The treatment is intended to improve muscle function by increasing the production of the dystrophin protein. The primary endpoint for both trials was the 6MWT. Secondary endpoints included changes in time to walk or run 10 meters (about 33 feet), time to climb four stairs, and time to descend four stairs.

Results from the trials were reported previously, but the interpretation of the results wasn’t fully clear. Some endpoints were significant, while others were not. This likely contributed to PTC’s failure to receive approval for the treatment from the U.S. Food and Drug Administration in 2017. due to insufficient evidence of efficacy.

In attempting to analyze the four endpoints together, researchers faced an immediate statistical problem: the 6MWT measured distance (in meters), while the other three assessments measure time (in seconds). It was necessary to calculate a unitless statistical measure for all the measurements, which could then be combined by averaging.

To do this, the researchers calculated the z score — a measurement of how far a data point is from the average — for every endpoint.

The average z score across all eight endpoints (four in each trial) was 1.64. This suggests a meaningful effect, since, “if there were no differences between the two groups, each z score would be near zero randomly,” the researchers wrote.

To test statistical significance, the researchers performed a permutation test.

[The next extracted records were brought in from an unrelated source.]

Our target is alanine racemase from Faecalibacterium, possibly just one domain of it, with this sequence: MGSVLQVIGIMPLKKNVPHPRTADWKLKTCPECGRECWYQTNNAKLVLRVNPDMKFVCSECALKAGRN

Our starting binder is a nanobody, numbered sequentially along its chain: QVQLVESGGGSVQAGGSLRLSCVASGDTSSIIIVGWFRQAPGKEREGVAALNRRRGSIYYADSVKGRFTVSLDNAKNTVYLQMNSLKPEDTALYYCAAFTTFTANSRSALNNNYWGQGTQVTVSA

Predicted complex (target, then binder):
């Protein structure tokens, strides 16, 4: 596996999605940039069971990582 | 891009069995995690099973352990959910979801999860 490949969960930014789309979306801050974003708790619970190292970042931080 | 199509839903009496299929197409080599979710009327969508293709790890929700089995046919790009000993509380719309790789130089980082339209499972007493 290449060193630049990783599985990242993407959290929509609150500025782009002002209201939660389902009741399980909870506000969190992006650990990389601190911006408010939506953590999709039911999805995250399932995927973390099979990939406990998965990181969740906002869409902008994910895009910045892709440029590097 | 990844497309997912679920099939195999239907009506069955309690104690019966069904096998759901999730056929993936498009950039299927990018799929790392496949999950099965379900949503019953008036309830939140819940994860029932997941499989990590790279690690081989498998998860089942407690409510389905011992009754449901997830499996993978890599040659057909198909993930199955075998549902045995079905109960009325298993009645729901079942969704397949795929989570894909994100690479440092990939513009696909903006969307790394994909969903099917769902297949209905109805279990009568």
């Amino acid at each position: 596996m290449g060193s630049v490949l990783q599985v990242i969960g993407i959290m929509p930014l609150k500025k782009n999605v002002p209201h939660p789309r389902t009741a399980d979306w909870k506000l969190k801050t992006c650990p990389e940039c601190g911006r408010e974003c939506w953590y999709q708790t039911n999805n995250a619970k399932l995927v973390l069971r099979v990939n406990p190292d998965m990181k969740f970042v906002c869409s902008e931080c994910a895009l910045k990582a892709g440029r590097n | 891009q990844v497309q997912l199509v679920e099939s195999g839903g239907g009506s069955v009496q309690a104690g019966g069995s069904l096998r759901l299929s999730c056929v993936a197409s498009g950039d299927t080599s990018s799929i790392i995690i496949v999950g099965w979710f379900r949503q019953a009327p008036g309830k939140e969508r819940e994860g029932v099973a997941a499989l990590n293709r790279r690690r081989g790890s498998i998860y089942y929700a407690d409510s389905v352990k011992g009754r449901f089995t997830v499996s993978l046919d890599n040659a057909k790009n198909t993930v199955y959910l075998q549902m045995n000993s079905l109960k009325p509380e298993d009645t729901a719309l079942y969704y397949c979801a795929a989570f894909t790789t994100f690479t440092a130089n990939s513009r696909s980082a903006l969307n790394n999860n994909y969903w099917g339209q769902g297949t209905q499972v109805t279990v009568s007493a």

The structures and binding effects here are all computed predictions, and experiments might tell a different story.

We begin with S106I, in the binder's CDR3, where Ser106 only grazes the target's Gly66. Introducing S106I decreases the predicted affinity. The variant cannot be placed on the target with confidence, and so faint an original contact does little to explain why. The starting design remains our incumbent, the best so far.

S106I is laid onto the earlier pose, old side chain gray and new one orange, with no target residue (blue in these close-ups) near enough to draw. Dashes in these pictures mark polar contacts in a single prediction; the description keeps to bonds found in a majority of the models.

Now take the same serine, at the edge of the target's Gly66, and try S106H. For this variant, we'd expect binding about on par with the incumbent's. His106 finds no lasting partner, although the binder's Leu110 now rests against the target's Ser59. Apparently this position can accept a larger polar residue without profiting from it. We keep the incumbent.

Basically, for each endpoint, they took all the scores from both groups, pooled them, then randomly divided them into two new groups (regardless of treatment status), and repeated the statistical analysis.

By doing this one million times, the researchers could calculate how often a score as high as 1.64 would come up: if there was a true treatment effect, then such a score would be relatively rare, since it would require that the two groups be separated by treatment status as a result of random chance.

The analysis suggested that an average z score of 1.64 was statistically significant, “meaning that ataluren is statistically significantly better than placebo,” the researchers wrote.

The study supports the efficacy of Translarna, and more broadly, provides a template for analyzing multiple study endpoints collectively, which could be applied in future clinical trials.

The researchers said such analysis requires thoughtful selection of the endpoints to be analyzed when a trial is planned. For example, they said, their analysis would not be applicable to binary endpoints like survival, where there are only two possible outcomes, rather than a range of values.